A man’s grief could not be denied but it must be “set apart. The pain had to come out first.” Walter tented his fingers beneath his gaunt face. As Dunn spoke, Walter’s small blue eyes varied from steely interest to the softness of utmost patience. The angel of vengeance took many forms; in such a conference, it began with Walter as the ferryman poling parents of murdered children through blood tides of woe.

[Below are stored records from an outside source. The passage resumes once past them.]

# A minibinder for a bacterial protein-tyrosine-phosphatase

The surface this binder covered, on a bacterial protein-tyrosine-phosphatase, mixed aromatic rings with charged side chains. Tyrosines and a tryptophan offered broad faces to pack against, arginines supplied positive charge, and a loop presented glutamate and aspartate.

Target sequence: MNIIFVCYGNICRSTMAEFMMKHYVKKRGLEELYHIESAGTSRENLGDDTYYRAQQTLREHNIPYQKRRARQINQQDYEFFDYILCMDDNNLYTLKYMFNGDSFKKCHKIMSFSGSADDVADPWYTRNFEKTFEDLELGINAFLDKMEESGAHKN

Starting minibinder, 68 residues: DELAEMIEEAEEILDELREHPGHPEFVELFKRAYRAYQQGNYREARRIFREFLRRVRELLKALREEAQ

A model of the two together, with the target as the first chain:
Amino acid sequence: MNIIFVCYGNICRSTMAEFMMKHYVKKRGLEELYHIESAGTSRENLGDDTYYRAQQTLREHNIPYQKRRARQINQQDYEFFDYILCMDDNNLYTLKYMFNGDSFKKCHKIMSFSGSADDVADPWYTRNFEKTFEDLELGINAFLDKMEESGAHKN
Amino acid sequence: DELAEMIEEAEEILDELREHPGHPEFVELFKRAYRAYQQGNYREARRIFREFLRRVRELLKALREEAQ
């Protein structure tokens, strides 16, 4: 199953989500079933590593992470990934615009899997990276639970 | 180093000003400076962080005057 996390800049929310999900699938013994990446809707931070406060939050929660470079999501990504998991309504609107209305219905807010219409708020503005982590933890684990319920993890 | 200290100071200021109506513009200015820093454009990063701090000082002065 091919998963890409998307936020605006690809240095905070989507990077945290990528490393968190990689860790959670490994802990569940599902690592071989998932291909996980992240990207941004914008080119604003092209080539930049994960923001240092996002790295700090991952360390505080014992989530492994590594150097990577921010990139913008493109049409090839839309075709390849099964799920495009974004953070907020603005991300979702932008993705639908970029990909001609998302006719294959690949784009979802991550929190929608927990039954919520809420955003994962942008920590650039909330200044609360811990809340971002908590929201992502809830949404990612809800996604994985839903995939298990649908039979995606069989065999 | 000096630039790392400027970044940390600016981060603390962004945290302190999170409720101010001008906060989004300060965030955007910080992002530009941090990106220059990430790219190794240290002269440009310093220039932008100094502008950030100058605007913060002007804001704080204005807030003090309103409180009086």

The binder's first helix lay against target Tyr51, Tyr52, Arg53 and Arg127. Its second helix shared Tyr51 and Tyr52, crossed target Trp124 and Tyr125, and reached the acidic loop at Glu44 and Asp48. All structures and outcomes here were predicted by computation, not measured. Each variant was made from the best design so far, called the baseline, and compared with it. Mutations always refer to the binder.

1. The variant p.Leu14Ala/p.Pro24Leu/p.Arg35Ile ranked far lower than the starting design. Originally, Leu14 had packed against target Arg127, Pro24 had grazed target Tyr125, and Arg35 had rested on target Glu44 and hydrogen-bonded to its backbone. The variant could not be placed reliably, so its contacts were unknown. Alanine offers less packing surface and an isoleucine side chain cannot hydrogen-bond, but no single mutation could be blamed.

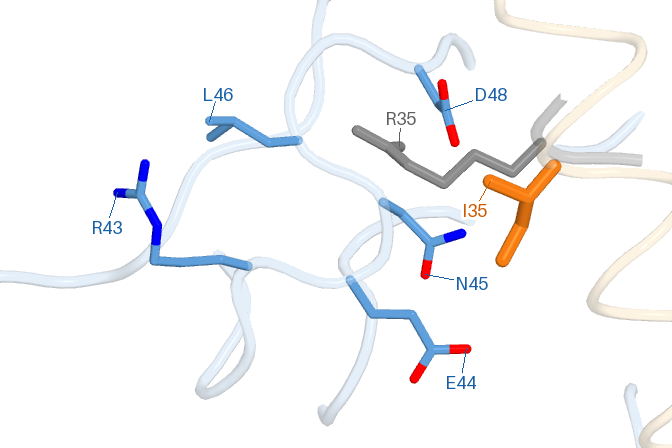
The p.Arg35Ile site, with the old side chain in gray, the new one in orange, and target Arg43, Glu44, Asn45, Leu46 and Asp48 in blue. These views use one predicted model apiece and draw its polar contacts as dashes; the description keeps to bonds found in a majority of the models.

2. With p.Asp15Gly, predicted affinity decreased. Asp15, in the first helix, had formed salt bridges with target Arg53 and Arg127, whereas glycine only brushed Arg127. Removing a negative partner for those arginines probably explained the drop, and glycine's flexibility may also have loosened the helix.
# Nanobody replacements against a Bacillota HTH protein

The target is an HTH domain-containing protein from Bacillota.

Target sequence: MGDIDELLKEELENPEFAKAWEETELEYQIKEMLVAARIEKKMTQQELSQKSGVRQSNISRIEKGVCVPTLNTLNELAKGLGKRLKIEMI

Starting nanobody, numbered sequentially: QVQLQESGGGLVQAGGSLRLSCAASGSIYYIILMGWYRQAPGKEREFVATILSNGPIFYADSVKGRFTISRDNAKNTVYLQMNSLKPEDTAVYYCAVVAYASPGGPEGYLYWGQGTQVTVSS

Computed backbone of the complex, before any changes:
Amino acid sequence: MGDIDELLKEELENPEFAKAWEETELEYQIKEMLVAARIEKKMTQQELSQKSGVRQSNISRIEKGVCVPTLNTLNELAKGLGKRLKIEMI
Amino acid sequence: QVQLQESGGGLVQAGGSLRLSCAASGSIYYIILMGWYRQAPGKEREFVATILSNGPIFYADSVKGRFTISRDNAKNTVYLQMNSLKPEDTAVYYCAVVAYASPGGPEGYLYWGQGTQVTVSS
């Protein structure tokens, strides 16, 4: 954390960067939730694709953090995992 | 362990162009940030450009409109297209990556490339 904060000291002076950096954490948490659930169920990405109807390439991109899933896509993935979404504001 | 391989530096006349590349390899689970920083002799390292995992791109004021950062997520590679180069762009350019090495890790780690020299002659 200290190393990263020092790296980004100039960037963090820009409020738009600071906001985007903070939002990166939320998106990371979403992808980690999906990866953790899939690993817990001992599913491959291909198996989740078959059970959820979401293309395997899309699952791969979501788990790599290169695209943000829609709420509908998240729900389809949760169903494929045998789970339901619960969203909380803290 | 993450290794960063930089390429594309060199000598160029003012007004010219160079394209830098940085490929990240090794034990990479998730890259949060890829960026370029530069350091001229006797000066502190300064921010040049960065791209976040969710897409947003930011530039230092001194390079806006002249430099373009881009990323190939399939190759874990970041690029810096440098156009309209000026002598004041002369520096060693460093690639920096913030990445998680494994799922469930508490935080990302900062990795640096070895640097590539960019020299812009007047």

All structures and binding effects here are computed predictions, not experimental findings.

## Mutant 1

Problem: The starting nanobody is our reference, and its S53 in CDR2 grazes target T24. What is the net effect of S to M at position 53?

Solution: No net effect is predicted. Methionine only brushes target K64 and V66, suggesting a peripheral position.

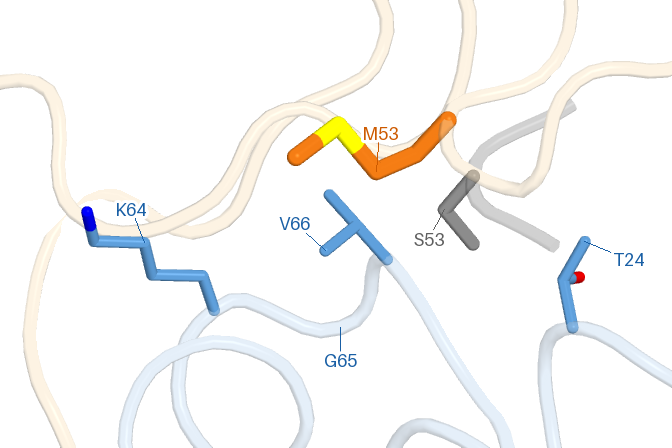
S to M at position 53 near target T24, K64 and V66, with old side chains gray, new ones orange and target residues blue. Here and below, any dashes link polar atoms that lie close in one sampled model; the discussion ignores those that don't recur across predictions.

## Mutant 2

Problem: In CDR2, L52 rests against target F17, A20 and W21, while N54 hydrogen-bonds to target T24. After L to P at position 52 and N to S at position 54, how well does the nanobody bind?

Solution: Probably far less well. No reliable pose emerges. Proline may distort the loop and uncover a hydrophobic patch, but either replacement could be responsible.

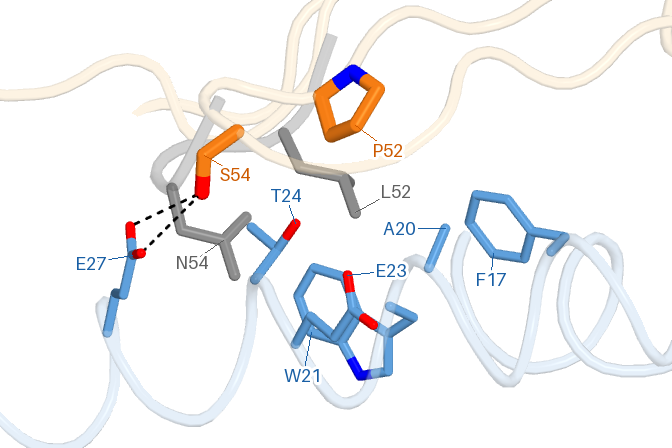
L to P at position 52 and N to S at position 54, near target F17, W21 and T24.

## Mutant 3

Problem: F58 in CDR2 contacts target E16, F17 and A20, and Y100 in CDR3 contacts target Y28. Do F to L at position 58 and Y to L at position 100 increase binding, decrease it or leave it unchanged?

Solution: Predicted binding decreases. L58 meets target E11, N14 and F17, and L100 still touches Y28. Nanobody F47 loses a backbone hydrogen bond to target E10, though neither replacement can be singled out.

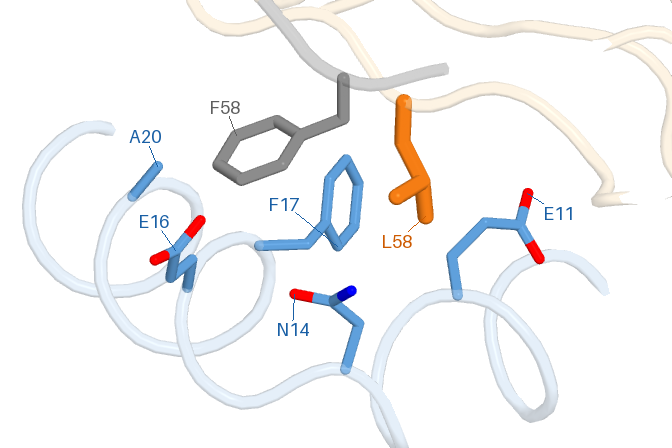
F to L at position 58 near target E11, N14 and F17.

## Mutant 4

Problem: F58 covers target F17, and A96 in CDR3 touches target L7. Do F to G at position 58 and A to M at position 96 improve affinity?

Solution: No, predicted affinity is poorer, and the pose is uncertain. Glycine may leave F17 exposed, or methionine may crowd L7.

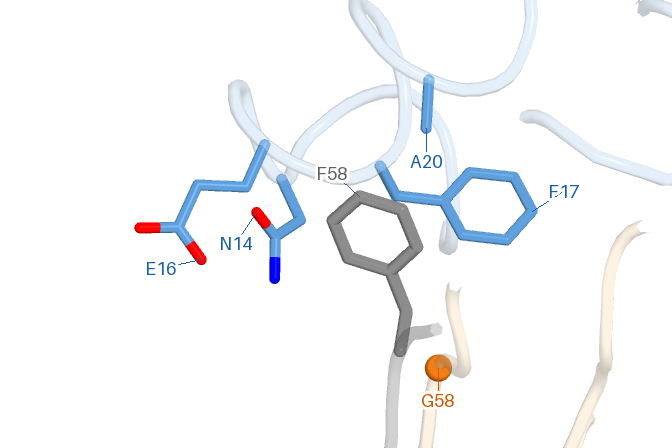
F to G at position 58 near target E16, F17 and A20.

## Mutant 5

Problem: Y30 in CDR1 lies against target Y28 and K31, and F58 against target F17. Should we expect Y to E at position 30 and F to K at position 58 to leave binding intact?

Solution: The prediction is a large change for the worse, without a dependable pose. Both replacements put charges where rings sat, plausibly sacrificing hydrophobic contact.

Dunn had been working late on that Sunday evening in his Bucks County, Pennsylvania, home office when the phone rang. He thought, It must be Scott. The Sunday calls from his twenty-four-year-old son, who had moved to Lubbock, Texas, to make a new life for himself, were a father’s joy. Dunn had urged the move; Lubbock was his beloved childhood home, a friendlier, more wholesome place than the East Coast, a place for Scott to start over. Scott had struggled in school in the East. He tried the U.S. Air Force, then tried community college in Texas and dropped out, but after that things started to come together for him. He had a good job, a job he loved and excelled at. Scott had always shown a mechanical gift. Even as a boy he could take apart anything and put it back together. Now in Lubbock, he got a job in an electronics store installing stereos-and became a star at it. He was a West Texas stereo cowboy. The region had rodeo-style competitions in which the “cowboys” vied for prizes, money, and prestige for the fastest installations and highest quality sound. Scott dominated the competitions. He’d found a way to maintain sound quality at unheard-of volumes by stacking ice on the system. His trophies filled the store. An athletic six foot two, 195 pounds with blond good looks, “The Iceman” also starred in the store’s TV commercials. Women came into the shop to meet him. He’d loaded his own car-an ’87 Camaro he called “Yellow Thunder”-with the finest stereo equipment, and took it booming down the prairie highways. He’d recently told his father he was bringing home for Thanksgiving a young woman named Jessica, a bright, lovely Mississippi State University student-his soon-to-be fiancée.
But the flat, cold voice on the line was someone he’d never heard of.
Her name was Leisha Hamilton.
“Are you Scott Dunn’s father?” she asked.
She was Scott’s live-in girlfriend, she said. She’d found Dunn’s name on a telephone bill. Scott had been missing for four days and she was concerned.